I have fraps up, and it has the FPS counter at the top, right? so while i'm playin without recording, its hovering around 130, sometimes 200. but when I start recording, the counter goes down to 10 and the resulting video is even worse! what's wrong?
I've got a question as well. I record my games in 720 and 1080p based on the kind of performance I'm getting from my game. Ideally, for a shooter especially, I need my frames 60 or higher, but every time I set fraps' FPS to 60 while recording, the playback is very laggy and just about impossible to edit accurately. However, when I set it to 29.97 frames (and possibly 30) and record, I have no problems at all beside for the fact that playing a shooter competitively at 30 frames is just about impossible to do.
i probably can't just get an upgrade to 64, and is there a way to check on the computer what my hard drive speed is? or do i have to fish through the closet to find the box?
i probably can't just get an upgrade to 64, and is there a way to check on the computer what my hard drive speed is? or do i have to fish through the closet to find the box?
If it's newer, it should be about 3GB/s and 7200 RPM.
It can be useful in rare cases where you want to do a slomo section. Having a higher frame rater will make that much smoother.
But in almost any other case 30 fps makes little to no difference from 60 fps indeed.
@OP if you haven't understood it from the posts above yet, lock your Fraps to 30 fps. This can be done in the "Movies" section of Fraps. Just hit the check box for 30 fps at the Video Capturing Settings.
That is true I suppose for 60FPS but 120? That is just not needed. Even in an extreme example.
As said, cutting down on FPS will reduce lag while recording, the file size and you will not notice a difference on most video-sharing websites. A regular eye will not be able to see ''lag'' at anything more then 25-ish FPS. 30 should be fine.

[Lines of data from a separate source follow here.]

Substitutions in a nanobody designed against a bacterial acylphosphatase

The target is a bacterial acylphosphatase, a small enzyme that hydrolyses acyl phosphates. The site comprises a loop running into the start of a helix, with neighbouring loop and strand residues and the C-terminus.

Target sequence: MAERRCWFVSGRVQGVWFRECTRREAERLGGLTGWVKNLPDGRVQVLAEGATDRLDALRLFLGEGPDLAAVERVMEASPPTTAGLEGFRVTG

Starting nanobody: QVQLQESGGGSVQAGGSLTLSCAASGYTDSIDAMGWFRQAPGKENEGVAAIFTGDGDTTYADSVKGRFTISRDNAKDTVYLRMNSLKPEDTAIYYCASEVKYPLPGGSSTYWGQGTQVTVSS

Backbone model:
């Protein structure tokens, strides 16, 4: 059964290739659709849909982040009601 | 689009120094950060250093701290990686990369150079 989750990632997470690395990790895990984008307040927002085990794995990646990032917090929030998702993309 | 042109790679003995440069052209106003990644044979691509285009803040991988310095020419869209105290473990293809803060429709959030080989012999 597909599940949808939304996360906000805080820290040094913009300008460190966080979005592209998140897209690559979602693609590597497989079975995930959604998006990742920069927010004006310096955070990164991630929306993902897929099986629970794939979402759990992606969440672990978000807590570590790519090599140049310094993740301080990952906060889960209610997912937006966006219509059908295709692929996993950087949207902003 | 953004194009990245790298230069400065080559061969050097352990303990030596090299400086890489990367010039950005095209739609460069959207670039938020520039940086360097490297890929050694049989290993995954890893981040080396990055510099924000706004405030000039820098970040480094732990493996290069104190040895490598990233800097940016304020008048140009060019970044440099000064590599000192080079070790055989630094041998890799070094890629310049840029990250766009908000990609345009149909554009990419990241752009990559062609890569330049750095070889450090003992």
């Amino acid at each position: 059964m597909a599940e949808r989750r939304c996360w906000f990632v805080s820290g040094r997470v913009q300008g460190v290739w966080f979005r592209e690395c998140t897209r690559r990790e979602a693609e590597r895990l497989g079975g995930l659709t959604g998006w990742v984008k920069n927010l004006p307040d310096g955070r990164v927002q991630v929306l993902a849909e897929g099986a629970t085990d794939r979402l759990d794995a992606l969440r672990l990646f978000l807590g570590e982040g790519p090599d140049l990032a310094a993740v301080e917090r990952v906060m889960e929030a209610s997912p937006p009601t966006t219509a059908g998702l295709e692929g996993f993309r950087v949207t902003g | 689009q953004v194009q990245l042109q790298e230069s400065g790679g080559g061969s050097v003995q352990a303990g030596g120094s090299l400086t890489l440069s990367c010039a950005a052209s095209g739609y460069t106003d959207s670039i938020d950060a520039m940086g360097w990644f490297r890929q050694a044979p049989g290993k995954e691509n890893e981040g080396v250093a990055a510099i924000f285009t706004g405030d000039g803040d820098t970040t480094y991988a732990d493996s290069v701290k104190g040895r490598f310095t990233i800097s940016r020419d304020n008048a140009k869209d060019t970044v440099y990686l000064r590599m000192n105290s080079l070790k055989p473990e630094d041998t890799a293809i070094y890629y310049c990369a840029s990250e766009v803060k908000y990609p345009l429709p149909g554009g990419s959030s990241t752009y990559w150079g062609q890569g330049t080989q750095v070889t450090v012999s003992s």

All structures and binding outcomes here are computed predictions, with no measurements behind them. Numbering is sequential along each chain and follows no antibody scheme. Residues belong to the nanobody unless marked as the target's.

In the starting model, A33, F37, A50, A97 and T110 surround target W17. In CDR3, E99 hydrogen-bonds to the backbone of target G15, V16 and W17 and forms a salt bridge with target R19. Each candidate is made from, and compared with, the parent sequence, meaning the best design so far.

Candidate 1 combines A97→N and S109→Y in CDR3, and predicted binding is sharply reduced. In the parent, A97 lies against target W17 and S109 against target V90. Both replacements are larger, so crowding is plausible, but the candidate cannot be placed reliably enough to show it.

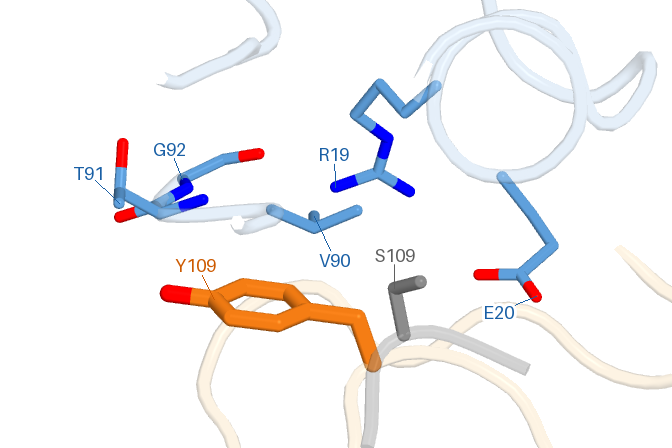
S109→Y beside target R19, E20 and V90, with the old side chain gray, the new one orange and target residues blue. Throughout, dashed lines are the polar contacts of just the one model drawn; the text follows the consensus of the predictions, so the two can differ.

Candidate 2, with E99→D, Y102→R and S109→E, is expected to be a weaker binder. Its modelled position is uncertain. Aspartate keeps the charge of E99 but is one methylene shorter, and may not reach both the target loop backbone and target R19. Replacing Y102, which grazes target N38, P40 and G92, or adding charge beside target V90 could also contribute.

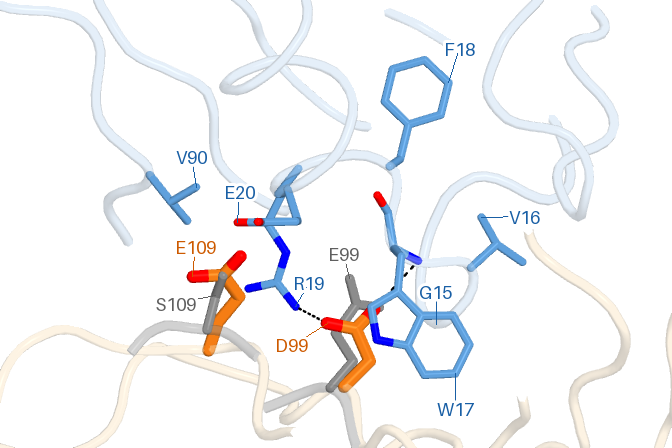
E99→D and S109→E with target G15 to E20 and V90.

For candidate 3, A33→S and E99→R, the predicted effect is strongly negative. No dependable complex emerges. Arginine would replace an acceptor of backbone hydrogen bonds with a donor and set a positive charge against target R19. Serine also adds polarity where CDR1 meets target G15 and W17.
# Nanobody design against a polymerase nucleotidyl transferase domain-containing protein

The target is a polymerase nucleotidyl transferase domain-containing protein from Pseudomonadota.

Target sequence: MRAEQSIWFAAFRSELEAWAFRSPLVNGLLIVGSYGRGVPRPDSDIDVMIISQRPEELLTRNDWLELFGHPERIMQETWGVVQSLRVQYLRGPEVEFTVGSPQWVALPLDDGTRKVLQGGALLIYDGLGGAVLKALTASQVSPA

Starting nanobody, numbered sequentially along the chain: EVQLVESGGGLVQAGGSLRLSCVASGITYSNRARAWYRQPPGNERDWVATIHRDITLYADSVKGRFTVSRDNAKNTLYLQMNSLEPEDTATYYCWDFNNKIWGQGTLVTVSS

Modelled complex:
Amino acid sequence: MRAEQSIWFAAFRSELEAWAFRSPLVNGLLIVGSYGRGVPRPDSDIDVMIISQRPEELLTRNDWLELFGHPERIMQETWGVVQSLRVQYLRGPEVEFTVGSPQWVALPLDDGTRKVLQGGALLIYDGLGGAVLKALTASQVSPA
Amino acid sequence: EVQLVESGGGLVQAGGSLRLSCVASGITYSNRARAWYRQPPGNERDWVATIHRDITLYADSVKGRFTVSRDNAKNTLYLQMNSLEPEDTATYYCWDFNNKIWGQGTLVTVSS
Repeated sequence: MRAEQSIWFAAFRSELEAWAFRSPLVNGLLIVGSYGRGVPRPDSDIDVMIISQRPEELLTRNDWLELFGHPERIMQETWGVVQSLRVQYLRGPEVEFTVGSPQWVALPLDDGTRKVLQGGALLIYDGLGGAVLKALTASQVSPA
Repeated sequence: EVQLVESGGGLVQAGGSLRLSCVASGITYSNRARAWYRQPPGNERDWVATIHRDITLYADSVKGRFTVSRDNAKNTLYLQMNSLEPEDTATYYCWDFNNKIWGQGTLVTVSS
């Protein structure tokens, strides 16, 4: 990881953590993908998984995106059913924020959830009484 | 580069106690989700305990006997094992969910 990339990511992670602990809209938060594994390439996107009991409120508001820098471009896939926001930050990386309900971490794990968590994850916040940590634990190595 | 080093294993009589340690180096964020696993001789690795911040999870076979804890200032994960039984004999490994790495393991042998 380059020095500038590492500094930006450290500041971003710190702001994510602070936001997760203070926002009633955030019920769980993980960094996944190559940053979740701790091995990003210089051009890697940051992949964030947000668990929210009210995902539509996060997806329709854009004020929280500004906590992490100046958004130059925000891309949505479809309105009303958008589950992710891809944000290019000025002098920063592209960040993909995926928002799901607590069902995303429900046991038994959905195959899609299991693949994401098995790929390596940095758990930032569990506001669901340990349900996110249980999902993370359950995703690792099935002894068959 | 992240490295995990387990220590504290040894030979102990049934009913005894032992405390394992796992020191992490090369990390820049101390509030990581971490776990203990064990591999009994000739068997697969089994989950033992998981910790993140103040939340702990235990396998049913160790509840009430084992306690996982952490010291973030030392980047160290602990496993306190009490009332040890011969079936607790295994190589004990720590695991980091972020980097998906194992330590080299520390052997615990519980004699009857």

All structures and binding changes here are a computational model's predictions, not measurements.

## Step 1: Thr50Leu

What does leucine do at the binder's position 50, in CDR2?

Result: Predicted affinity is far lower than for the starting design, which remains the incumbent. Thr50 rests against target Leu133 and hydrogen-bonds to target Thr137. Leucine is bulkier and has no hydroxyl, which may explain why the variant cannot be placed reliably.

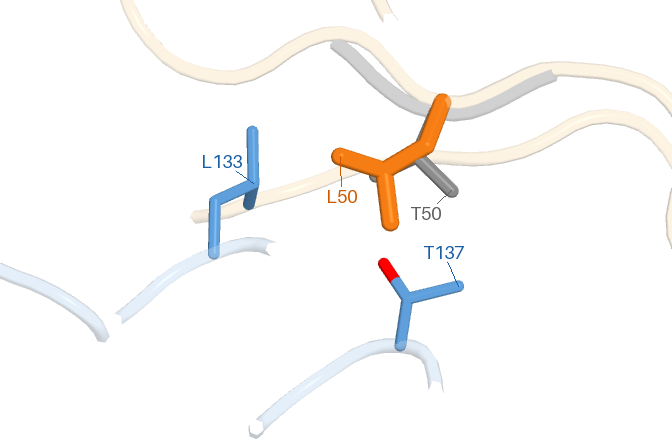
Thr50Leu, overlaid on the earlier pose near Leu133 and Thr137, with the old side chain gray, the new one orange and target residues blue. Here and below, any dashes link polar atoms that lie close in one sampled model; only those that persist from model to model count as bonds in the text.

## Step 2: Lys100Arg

um its a 2.60 GHz AMD Athlon II X4 620 processor
4.00 GB (3.25 usable) RAM,
32-bit
FRAPS
video capture 120 FPS, Full-size, loop buffer 30 seconds, no lock framerate, stereo win7 sound
That's your processor and RAM.
I'm asking how fast your Hard Drive is.
Anyone know a solution?
If it's newer, it should be about 3GB/s and 7200 RPM.
OP, you cannot capture video at such a high framerate. You never, ever, ever need to record at a higher rate than 30FPS.
This is what I get for taking a day off. z_z
All you are doing recording at 60FPS and 120FPS is putting tons of strain on the system and increasing filesizes for no reason.